Conrad Prabhu –
MUSCAT, April 26 –
Notwithstanding a commitment to capping crude production in line with a global output reduction pledge reached by Opec and non-Opec producers, activity levels in Oman’s oil and gas sector will continue to be sustained at peak highs, according to a top official of the Ministry of Oil & Gas.
The goal, says Ministry Under-Secretary Salim bin Nasser al Aufi (pictured), is to build capacity at the upstream end of the business in order that when the global production caps are eventually lifted or scaled back, the Sultanate can spring back to optimum production levels literally in a snap.
“We need to stay the course!” commented Al Aufi. “We have made some gains in the form of cost efficiency, improved productivity, waste reduction, and so on — gains that we should hold on to going forward.”
Speaking exclusively to OPAL Oil & Gas (published by Oman Daily Observer in collaboration with Oman Society for Petroleum Services OPAL), the under-secretary stressed that activity levels in the upstream sector would be maintained at full throttle notwithstanding the constrained fiscal environment linked to the oil price downturn. Neither will Oman’s pledge to lop off around 45,000 barrels from its daily crude production as part of a deal reached by oil producers last December, be a limiting factor, he noted.
“We have asked the operators to comply with the output reduction pledge but without cutting their activities, thereby building capacity as a result,” the under-secretary explained.
“Thus, whatever wells they were planning to drill, they will continue to drill. In the normal circumstances, the operators would have hooked up these wells and begun producing them. But in the current circumstances, with the production cap in place, they will drill these wells, potentially hook them up, and may or may not complete them, but not put them into production. However, if they start producing them, something else from their production assets will have to be sacrificed to make space for these wells.”
In line with its pledge to cut production by 45,000 barrels per day with effect from January 1, 2017, Oman has capped output at 970,000 bpd. The output cut is being shared pro rata among the nation’s oil producers, with Petroleum Development Oman (PDO), by far the largest producer, shouldering the lion’s share of the reduction.
But with the Opec-led global agreement to cut crude production due for review in July this year, Oman is looking to be suitably primed to respond to either of the two outcomes anticipated from that mid-year review. Analysts foresee either a partial rollback of the production cuts or a complete lifting of the cuts, depending upon whether existing crude inventories have been substantially depleted.

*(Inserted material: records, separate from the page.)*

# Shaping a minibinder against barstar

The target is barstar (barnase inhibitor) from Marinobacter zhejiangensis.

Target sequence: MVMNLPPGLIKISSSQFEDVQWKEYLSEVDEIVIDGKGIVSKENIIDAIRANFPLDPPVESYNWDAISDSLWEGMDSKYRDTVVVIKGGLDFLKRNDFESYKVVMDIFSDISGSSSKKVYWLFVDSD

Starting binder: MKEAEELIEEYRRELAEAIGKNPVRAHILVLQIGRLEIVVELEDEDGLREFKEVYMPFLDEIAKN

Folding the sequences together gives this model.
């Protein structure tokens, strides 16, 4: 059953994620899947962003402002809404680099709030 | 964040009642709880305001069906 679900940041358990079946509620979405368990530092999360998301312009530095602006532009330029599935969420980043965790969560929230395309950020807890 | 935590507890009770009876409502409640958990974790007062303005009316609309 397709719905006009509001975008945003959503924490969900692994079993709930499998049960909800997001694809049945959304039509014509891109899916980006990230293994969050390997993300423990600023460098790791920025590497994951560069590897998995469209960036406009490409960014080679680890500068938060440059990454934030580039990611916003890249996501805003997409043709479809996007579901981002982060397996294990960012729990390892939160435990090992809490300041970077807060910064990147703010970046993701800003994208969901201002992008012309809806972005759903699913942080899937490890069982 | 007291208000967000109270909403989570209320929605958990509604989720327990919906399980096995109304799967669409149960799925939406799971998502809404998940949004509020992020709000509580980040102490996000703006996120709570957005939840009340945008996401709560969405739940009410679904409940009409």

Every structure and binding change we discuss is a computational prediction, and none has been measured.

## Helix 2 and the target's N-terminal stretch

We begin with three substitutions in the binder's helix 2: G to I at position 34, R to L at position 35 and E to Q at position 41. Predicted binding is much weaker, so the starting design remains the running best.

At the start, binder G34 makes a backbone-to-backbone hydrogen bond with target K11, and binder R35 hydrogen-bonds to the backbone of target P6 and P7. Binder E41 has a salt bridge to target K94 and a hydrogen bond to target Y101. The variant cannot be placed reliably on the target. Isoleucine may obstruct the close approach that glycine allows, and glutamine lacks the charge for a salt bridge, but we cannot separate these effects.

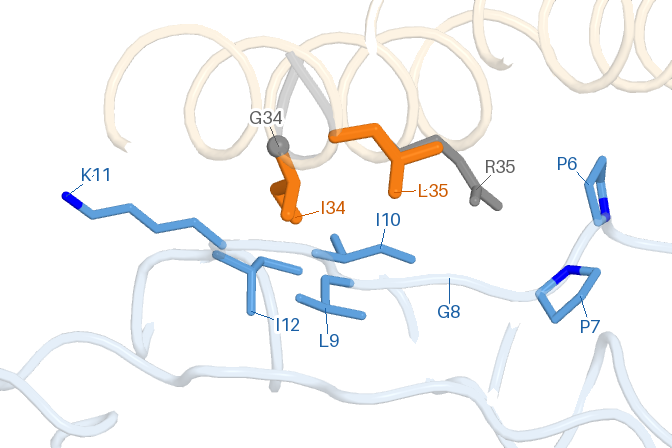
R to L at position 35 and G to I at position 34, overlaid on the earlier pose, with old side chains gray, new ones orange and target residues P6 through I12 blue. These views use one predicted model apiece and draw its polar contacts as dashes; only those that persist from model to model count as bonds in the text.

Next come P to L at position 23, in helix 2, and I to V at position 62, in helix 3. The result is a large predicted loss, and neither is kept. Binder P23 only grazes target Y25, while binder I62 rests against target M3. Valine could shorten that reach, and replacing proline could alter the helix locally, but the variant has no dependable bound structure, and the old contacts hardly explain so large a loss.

Thus by maintaining activity levels, Oman’s upstream operators are ramping up production capacity that can be rapidly brought on stream when required, Al Aufi explained. “If Opec decides to reduce or remove the production cap in July, our operators can respond very quickly by opening up wells. What we don’t want happening is that we cut oilfield activities in order to meet the 970,000 bpd cap and, come July, we are not able to respond to the new production number if Opec decides to reduce the cuts or scrap them altogether. So we are advising the operators to maintain activity levels in preparation for a return to full capacity when the opportunity arises.”
Having delivered record output levels averaging over 1 million bpd in 2016, the industry now aims to sustain this level during 2017, an ambition that is somewhat dependent on what is in store at Opec’s mid-year review of the global production cut.
Domestic production hit an all-time high of 1.015 million bpd in November, a peak that also served as the ceiling for the calculation of the 45,000 bpd cut agreed by Oman as part of the global deal reached by Opec and non-Opec producers last December.
Of late, however, the Sultanate has emphasised that it would strongly support a rollover of the global output cap for a further period in order to help bolster a short-lived rally in international crude prices. Substantial crude inventories are ascribed as a key factor in crude’s inability to rise beyond the range-bound price bracket of $50- 55 per barrel.